History

United Kingdom
- Name: HMS Padstow Bay
- Namesake: Padstow Bay
- Builder: Henry Robb, Leith
- Yard number: 350
- Laid down: 25 September 1944
- Launched: 25 September 1945
- Completed: 11 March 1946
- Commissioned: June 1946
- Decommissioned: November 1947
- Identification: Pennant number K608
- Fate: Sold for scrapping, 1959
- Badge: On a Field per fess wavy Gold and barry wavy of four Blue and White upon a crook in fess, head to the dexter Gold. a wolf couchant Proper

General characteristics
- Class & type: Bay-class frigate
- Displacement: 1,600 long tons (1,626 t) standard; 2,530 long tons (2,571 t) full;
- Length: 286 ft (87 m) p/p; 307 ft 3 in (93.65 m) o/a;
- Beam: 38 ft 6 in (11.73 m)
- Draught: 12 ft 9 in (3.89 m)
- Propulsion: 2 × Admiralty 3-drum boilers, 2 shafts, 4-cylinder vertical triple expansion reciprocating engines, 5,500 ihp (4,100 kW)
- Speed: 19.5 knots (36.1 km/h; 22.4 mph)
- Range: 724 tons oil fuel, 9,500 nmi (17,600 km) at 12 knots (22 km/h)
- Complement: 157
- Sensors & processing systems: Type 285 fire control radar; Type 291 air warning radar; Type 276 target indication radar; High Frequency Direction Finder (HF/DF); IFF transponder;
- Armament: 4 × QF 4 inch Mark XVI guns on 2 twin mounting HA/LA Mk.XIX; 4 × 40 mm Bofors A/A on 2 twin mounts Mk.V; 4 × 20 mm Oerlikon A/A on 2 twin mounts Mk.V; 1 × Hedgehog 24 barrel A/S projector; 2 rails and 4 throwers for 50 depth charges;

= HMS Padstow Bay =

1946 Bay-class anti-aircraft frigate of the Royal Navy

HMS Padstow Bay was a anti-aircraft frigate of the British Royal Navy, named for Padstow Bay on the northern coast of Cornwall. Commissioned in 1946, she served on the American and West Indies Station only until 1947 before being put into reserve, and then sold for scrapping in 1959.

==Construction==
The ship was originally ordered on 19 January 1944 as the Loch Coulside. However, the contract was then changed, and the ship was laid down by Henry Robb of Leith on 25 September 1944 to a revised design as a Bay-class. Admiralty Job No. J11867 was launched as Padstow Bay on 28 August 1945, and completed on 11 March 1946.

==Service history==
After sea trials, Padstow Bay sailed to Plymouth still lacking her full complement. The ship was finally commissioned in June to serve on the American and West Indies Station. In July she sailed for Bermuda, calling at Ponta Delgada, Azores for fuel, and arriving at Bermuda on 8 August.
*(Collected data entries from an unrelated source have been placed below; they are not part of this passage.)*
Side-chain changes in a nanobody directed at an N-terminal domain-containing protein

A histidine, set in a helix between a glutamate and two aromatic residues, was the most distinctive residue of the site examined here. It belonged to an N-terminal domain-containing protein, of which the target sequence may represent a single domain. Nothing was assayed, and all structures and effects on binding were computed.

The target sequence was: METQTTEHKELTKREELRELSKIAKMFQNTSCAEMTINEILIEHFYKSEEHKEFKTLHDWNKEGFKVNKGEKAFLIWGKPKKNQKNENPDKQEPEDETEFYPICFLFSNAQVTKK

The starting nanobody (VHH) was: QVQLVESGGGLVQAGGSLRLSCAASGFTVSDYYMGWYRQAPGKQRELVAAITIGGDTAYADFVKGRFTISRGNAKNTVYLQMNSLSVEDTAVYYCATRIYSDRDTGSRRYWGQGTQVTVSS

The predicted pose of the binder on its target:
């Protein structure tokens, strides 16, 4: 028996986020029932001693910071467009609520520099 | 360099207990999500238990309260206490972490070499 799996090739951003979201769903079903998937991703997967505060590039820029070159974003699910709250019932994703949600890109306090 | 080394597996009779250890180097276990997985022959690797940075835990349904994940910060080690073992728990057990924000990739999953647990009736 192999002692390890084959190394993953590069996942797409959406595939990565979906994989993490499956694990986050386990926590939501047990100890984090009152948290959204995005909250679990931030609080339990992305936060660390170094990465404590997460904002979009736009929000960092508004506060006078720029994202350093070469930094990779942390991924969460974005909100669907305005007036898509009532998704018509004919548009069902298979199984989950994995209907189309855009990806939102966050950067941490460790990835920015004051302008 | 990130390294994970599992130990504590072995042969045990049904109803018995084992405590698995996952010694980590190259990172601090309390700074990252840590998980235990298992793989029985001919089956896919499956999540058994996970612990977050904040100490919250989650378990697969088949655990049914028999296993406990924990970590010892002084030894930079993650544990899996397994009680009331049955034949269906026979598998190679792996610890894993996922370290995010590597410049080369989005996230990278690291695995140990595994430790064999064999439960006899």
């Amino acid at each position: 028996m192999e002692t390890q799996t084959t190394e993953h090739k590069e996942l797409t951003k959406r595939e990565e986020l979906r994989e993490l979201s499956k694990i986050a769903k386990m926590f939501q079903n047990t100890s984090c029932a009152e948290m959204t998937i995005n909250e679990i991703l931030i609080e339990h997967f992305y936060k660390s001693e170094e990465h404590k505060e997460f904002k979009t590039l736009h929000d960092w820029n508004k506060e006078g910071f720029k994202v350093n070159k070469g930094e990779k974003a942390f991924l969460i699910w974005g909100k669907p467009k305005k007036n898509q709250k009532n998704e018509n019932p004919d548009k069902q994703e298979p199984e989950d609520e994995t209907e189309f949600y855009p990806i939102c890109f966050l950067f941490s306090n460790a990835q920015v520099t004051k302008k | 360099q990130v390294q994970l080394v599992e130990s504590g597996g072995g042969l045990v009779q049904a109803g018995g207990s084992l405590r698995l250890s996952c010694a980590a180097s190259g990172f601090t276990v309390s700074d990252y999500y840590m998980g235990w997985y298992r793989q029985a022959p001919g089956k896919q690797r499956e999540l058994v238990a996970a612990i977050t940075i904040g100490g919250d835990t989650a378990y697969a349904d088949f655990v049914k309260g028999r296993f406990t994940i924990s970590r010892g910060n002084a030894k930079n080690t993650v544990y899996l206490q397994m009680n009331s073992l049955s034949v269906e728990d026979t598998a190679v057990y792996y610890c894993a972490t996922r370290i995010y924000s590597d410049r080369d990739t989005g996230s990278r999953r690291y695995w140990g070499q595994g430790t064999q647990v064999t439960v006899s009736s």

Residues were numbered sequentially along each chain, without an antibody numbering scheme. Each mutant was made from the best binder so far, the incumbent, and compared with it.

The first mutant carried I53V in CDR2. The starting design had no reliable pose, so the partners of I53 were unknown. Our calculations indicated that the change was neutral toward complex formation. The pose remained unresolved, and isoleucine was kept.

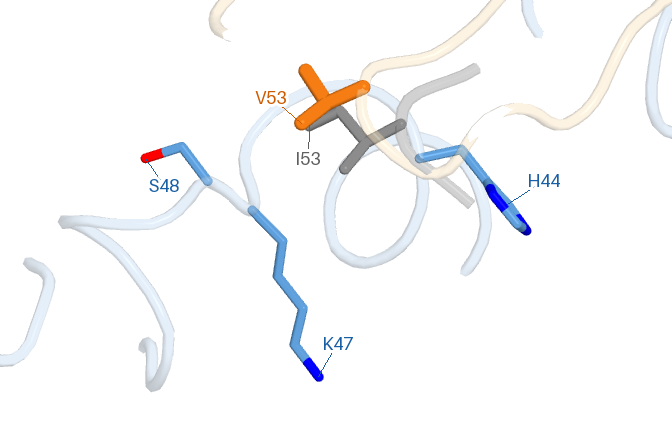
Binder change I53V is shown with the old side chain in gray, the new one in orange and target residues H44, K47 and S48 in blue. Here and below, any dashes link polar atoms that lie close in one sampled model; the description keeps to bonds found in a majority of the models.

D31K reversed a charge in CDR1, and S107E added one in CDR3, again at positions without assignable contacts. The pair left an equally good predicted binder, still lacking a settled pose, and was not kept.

In September and October she carried out an extensive series of visits, stopping at Havana, Cuba, Veracruz, Mexico, Honduras, Kingston, Jamaica, Bluefields, Nicaragua, Cartagena, Colombia, Curaçao, La Guaira, Venezuela, Trinidad, Georgetown, British Guiana, Paramaribo, Surinam, and Cayenne, French Guiana, returning to Bermuda by 15 November.

After local duties, she sailed on 31 December 1945 with ships of the Squadron for more exercises and another visits programme. In January 1946 she called at Antigua and Tobago, in February, Grenada, then Saint Thomas, U.S. Virgin Islands, Guadeloupe, Marie-Galante and Sint Eustatius in March.
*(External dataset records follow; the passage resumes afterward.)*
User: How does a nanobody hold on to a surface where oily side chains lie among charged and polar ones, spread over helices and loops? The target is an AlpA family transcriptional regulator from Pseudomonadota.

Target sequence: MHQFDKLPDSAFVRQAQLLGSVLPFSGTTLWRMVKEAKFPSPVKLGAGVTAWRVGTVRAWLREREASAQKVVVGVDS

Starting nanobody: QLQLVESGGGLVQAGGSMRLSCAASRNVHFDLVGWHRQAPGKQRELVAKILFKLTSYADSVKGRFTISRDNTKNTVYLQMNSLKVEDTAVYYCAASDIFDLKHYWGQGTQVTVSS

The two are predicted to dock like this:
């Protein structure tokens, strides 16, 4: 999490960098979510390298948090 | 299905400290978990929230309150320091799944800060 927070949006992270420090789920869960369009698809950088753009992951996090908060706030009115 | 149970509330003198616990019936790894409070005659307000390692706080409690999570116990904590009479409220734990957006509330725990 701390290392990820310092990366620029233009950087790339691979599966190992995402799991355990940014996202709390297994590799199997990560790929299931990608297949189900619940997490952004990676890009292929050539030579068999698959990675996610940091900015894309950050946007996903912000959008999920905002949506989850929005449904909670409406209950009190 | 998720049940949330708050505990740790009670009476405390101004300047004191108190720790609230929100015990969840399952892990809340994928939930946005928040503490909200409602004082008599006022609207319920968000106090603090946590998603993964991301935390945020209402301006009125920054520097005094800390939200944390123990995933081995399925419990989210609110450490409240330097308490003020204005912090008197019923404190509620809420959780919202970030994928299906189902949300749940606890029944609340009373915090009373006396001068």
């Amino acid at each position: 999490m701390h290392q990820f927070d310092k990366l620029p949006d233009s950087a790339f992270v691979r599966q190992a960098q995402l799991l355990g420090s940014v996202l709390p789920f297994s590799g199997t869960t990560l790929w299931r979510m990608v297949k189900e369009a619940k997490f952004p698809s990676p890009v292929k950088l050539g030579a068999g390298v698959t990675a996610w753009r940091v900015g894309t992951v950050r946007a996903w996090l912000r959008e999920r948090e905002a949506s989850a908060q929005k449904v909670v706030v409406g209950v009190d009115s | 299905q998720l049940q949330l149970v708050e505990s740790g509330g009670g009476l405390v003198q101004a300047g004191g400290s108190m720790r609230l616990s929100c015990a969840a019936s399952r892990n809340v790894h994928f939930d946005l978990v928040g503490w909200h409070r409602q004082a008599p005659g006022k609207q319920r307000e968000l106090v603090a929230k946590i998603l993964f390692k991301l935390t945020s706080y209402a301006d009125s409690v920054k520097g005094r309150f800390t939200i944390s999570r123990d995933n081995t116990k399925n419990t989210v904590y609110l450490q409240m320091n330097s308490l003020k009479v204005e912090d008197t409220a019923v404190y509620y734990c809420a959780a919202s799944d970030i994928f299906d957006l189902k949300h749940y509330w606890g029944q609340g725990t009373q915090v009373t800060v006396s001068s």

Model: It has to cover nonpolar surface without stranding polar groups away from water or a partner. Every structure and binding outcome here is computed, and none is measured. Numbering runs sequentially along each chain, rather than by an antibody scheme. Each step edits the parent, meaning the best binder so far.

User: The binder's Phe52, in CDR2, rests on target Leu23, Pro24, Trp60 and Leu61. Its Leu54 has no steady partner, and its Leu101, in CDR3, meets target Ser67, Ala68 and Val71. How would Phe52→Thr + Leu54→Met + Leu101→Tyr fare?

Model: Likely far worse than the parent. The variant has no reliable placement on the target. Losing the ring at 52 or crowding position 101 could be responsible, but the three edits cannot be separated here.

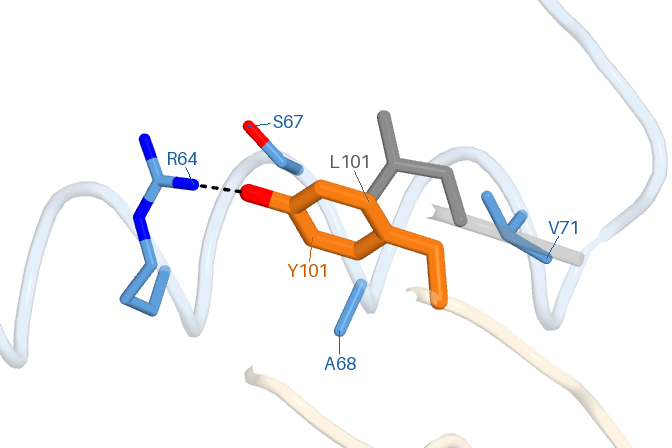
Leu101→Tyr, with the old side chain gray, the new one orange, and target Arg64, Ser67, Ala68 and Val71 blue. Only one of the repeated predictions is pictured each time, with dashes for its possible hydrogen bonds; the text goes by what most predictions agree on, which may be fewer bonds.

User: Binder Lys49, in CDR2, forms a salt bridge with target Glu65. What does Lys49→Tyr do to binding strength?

After a routine docking at the Royal Naval Dockyard, Bermuda, in June she embarked on a visit to North America with the cruiser . On 1 July she arrived at Halifax, Nova Scotia, to take part in joint exercises with ships of the Royal Canadian Navy. In August she sailed from Halifax to ports in the Eastern Canadian Provinces, calling at Bathurst, New Brunswick, Ellis Bay, Anticosti, Miquelon, and Argentia and St. John's, Newfoundland. In September she visited Montreal with Sheffield, before returning to Bermuda via Portsmouth, New Hampshire.

In October she sailed for the UK, arriving back at Plymouth on 18 November, was decommissioned, and laid-up with the Reserve Fleet in December. Padstow Bay remained in the Reserve Fleet until 1958 when the ship was placed on the Disposal List. In 1959 she was sold to BISCO for demolition by an Italian shipbreaker and towed to La Spezia, arriving on 11 August.